Functional characterization of MaHAK1 in potassium uptake
According to the increased expression of MaHAK14b induced by K+ deficiency in banana roots, MaHAK14b might be a high-affinity K+ uptake transporter from banana. First, the subcellular location of MaHAK14b was examined by generating a construct expressing a fusion protein of MaHAK14b-GFP (green fluorescent protein). The recombinant construct and control vector were introduced into the leaves of Nicotiana benthamiana. As shown in Figure 6a, the results indicate that MaHAK14b was solely located in the plasma membrane, while the green fluorescence of the GFP control was located in the nucleus, cytoplasm and plasma membrane.
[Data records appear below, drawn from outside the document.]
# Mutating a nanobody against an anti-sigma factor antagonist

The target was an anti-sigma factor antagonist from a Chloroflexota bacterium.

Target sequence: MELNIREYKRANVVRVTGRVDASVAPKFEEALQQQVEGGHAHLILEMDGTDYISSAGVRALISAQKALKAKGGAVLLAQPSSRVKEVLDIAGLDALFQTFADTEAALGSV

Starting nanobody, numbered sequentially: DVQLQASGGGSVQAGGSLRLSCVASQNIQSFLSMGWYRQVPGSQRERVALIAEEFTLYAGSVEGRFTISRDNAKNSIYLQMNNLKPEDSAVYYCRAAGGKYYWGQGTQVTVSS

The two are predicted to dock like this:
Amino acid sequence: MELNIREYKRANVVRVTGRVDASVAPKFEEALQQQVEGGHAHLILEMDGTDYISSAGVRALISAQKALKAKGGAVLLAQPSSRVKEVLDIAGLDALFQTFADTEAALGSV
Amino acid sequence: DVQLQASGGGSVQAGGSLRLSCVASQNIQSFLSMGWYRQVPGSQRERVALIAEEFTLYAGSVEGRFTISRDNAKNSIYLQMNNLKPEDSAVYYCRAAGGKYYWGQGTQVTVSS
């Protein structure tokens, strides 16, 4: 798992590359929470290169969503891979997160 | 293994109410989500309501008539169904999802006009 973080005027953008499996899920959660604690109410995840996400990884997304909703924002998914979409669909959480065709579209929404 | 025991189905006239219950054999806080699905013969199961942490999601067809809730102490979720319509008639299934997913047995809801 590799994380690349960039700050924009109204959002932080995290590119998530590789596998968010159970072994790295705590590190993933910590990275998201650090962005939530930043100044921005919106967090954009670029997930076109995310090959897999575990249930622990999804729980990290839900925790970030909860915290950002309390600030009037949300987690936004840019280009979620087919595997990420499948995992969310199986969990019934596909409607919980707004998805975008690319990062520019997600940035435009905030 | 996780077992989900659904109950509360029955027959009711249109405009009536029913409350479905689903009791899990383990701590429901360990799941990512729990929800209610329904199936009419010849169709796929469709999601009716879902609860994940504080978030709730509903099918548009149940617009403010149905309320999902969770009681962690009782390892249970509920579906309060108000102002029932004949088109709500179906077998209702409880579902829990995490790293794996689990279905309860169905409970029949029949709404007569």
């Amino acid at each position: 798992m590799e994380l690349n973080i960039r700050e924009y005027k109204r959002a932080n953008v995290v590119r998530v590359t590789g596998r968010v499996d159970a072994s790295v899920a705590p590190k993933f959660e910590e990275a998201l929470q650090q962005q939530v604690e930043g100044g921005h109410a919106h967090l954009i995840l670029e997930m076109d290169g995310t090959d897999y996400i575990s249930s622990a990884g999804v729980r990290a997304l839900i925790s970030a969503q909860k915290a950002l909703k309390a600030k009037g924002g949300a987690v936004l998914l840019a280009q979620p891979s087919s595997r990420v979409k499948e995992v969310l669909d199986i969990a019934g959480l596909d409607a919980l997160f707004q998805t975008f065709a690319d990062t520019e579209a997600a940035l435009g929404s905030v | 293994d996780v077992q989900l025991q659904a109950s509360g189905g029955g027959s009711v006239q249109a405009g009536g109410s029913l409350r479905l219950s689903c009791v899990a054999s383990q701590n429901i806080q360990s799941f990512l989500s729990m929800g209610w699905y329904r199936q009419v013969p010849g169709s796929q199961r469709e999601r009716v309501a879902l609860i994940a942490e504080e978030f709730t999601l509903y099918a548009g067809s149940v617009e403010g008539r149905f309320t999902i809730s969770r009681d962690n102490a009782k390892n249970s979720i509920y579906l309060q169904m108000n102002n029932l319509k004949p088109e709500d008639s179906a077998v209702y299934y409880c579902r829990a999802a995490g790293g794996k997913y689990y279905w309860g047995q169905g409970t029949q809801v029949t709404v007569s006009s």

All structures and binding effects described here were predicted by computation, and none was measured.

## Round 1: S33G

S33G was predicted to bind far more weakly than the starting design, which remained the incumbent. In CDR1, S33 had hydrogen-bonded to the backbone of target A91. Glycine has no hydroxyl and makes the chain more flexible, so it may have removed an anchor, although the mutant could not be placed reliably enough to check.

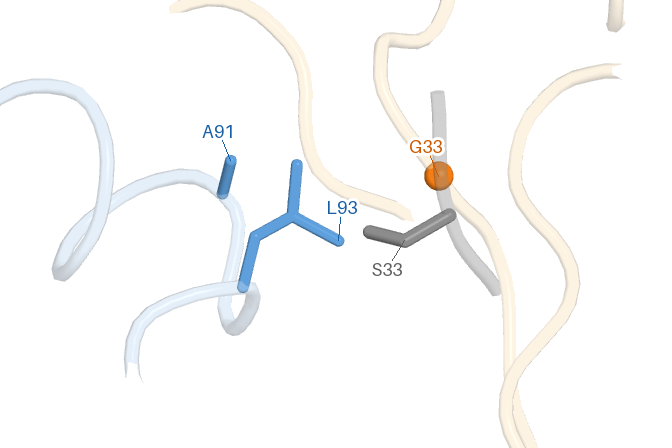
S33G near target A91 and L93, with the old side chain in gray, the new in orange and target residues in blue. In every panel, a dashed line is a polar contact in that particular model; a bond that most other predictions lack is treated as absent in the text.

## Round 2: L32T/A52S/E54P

Several reported HAK proteins could complement the growth defect of potassium-deficient yeast strain R5421, e.g., OsHAK1, OsHAK5 and ZmHAK5 (Yang et al. 2014; Chen et al. 2015; Qin et al. 2019). To examine the potassium uptake activity of MaHAK14b, R5421 yeast were transformed with MaHAK14b and the vector as a control. The growth of transformants was compared on AP medium containing various K+ concentrations. Yeast R5421 expressing MaHAK14b grew in 1 mM KCl, while no growth was observed in R5421 transformed with empty vector (Figure 6b). This result indicates that MaHAK14b is a high-affinity K+ transporter with K+ uptake activity.